October 30, 2009 · Leave a Comment

WHAT WE GOT

WHAT I TOOK HOME

Lettuce Mix – 1/4 lb. bag

Baby Salad Turnips – 1 bun

Carrots – 1 bun

Kohlrabi – 1-3 pcs

Kohlrabi – 2 pcs

Leeks – 2 pcs

Cilantro – 1 bun

Green Kale – 1 bun

Baby Salad Turnips – 1 bun

Baby Bok Choi – 1 bun

Kale – 1 bun

Apples and Pears – 1 bag

 

Everyone seemed to be giving up their kale.  The trade box was full of beautiful green leafy bunches!  Some people even dropped their kale in the box without taking a trade!  Turnips were also unpopular.  Happy with my second bunch, I only saw one other person take turnips; a Japanese fellow waxed ecstatic over the idea of turnips in miso soup.

WHAT TO DO WITH THIS FOOD

GREEN TOMATOES: I have no clue yet what I am going to do with those green tomatoes.  Maybe some sort of chow chow?

CARROTS: Juice is the only way I like carrots.

TURNIPS: I expect I will make my usual marinated turnip recipe, but I think I will take one bunch of these pretty  turnips to experiment with making pickled turnips.

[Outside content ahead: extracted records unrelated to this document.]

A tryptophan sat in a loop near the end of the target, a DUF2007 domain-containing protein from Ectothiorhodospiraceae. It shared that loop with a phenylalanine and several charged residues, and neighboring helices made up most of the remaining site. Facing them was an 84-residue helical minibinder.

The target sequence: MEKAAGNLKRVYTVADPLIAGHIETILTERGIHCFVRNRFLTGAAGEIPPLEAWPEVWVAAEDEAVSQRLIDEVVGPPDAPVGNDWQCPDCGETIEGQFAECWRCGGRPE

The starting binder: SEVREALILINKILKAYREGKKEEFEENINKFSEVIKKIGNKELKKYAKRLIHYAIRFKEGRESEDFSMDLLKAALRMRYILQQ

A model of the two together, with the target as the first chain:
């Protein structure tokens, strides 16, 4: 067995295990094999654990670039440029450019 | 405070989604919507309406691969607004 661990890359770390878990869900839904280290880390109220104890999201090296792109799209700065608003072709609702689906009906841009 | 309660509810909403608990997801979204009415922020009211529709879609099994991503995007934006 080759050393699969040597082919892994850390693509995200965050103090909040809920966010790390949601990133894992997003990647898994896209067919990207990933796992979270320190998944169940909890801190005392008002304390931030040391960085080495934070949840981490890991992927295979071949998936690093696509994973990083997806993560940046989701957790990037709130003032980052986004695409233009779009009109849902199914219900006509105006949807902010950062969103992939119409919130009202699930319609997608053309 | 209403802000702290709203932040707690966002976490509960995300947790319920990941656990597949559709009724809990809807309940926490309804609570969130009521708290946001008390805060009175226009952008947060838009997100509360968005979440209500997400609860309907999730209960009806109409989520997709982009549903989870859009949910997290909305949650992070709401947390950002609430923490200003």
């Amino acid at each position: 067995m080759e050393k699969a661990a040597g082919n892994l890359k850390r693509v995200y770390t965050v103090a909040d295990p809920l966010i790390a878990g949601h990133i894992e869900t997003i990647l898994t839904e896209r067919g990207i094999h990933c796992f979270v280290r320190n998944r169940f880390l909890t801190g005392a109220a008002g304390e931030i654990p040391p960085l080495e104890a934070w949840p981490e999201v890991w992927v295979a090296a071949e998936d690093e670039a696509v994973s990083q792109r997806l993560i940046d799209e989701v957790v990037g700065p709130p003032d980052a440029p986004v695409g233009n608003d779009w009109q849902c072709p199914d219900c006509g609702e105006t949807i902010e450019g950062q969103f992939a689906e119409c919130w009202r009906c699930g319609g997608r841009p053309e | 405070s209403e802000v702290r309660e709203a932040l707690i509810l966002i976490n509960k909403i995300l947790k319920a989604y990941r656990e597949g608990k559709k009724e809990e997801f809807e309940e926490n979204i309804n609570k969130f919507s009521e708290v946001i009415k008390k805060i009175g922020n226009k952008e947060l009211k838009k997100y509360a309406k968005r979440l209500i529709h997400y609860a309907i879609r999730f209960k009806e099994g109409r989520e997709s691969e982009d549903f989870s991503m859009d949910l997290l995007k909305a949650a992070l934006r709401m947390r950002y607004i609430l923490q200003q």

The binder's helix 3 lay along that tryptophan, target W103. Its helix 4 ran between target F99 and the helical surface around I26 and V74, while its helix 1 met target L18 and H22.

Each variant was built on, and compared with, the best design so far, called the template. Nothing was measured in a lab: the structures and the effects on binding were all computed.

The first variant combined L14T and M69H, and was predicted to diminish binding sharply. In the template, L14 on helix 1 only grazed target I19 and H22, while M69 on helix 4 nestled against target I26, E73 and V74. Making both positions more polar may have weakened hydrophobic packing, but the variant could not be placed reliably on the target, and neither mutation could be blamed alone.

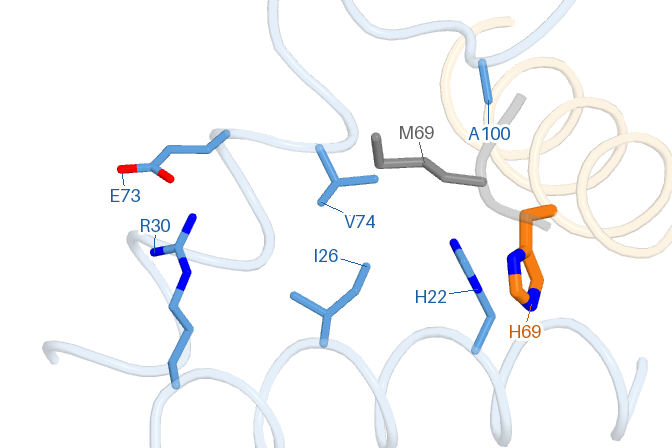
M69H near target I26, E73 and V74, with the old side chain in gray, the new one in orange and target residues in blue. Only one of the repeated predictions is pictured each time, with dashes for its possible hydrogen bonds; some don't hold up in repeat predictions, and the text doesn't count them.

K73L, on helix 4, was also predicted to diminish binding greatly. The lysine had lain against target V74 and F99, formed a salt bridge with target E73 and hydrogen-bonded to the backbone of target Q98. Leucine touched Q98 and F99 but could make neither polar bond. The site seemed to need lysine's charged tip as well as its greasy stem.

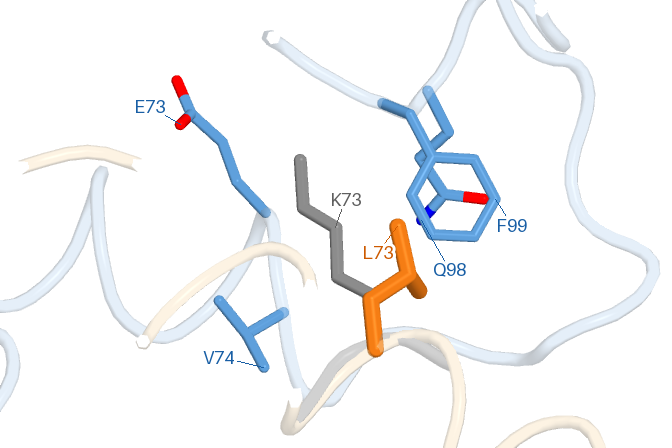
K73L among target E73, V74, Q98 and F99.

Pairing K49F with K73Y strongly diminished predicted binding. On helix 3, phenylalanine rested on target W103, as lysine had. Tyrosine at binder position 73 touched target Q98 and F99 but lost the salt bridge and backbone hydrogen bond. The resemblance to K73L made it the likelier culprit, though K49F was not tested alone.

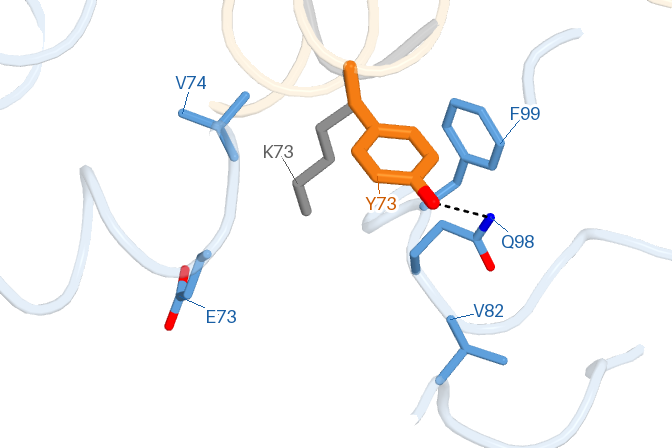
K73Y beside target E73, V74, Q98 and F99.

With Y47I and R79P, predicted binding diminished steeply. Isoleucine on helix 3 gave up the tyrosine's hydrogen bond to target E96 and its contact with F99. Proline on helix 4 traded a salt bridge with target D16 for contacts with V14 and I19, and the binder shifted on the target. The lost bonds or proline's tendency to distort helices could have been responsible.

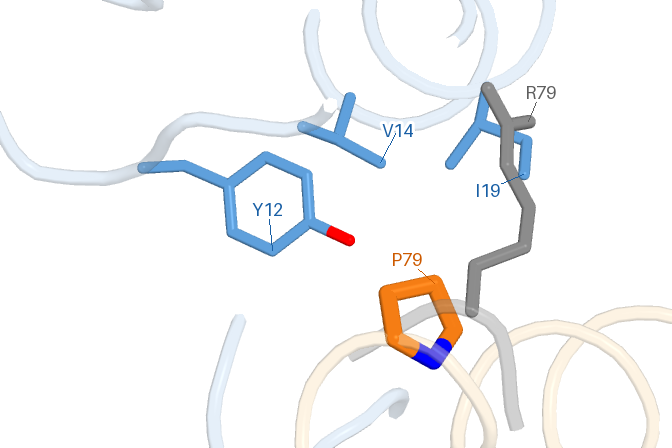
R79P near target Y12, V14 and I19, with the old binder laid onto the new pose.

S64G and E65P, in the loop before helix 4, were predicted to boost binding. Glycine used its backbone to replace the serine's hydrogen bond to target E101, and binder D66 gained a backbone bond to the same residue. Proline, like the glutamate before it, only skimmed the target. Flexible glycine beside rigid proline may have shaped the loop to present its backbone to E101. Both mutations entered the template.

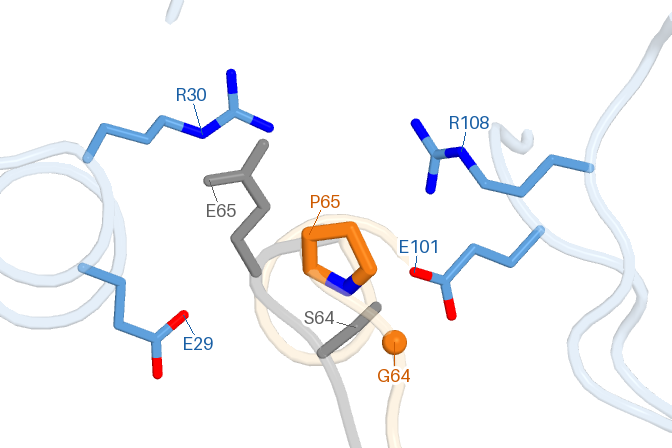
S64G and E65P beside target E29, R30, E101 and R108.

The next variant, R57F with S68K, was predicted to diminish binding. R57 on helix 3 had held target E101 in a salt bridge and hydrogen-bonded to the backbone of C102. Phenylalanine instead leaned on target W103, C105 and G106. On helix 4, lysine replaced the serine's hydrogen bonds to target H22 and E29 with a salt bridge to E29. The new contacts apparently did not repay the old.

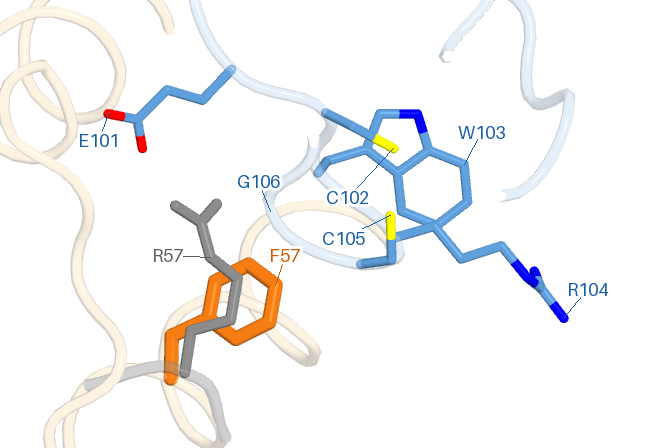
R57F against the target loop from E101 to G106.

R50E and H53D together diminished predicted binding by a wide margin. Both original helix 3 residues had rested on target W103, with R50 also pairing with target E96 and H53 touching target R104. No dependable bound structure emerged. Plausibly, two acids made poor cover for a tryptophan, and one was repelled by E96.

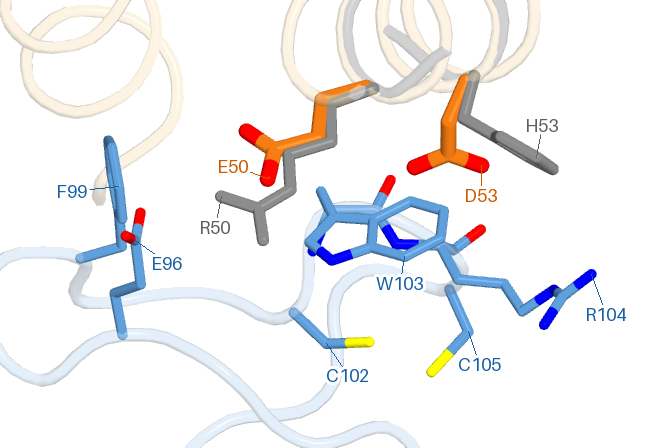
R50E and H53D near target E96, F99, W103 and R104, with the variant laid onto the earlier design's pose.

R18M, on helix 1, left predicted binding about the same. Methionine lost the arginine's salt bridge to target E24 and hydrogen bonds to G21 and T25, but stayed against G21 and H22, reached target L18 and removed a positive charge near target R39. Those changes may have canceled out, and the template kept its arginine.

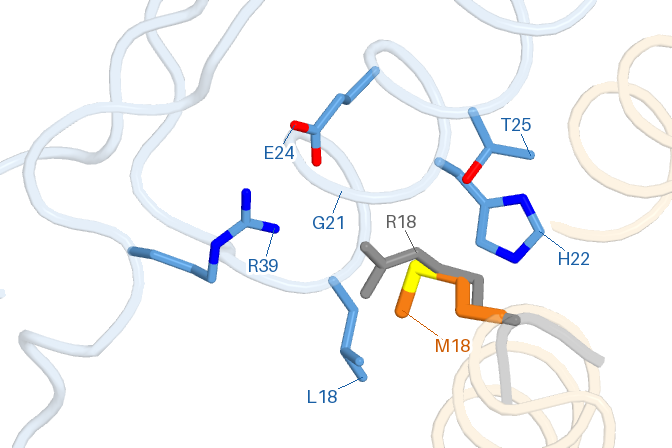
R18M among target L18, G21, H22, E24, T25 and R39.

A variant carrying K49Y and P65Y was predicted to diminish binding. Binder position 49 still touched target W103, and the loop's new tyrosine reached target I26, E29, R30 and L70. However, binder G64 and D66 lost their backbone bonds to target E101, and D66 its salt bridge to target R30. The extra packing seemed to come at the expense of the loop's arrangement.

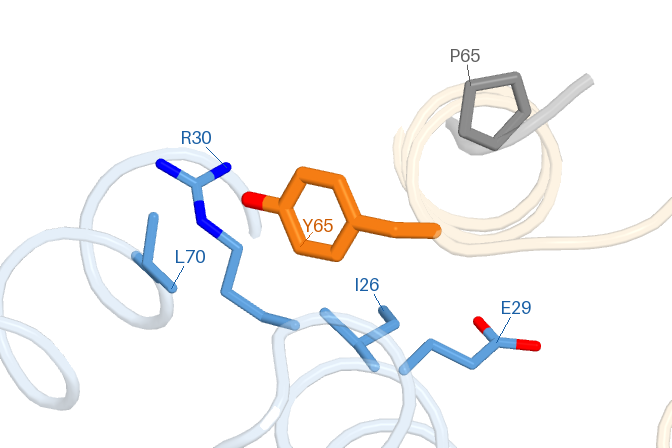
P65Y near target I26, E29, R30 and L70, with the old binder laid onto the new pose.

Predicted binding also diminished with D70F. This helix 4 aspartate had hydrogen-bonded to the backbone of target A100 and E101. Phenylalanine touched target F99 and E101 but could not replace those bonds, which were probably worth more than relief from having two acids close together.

KALE: More kale chips – yum!  I will probably also make one dose of marinated kale.

CILANTRO: I  love cilantro fresh, but I will probably dehydrate most of it so I can love it longer.

LEEKS: I usually just thinly slice leeks and use them like onions.

KOHLRABI: This will become ravioli with the smokey jalapeno cheez I made earlier in the week.

APPLES & PEARS: I made apple juice and a big bowl of apple sauce  (the pulp from the juice) for dinner last night.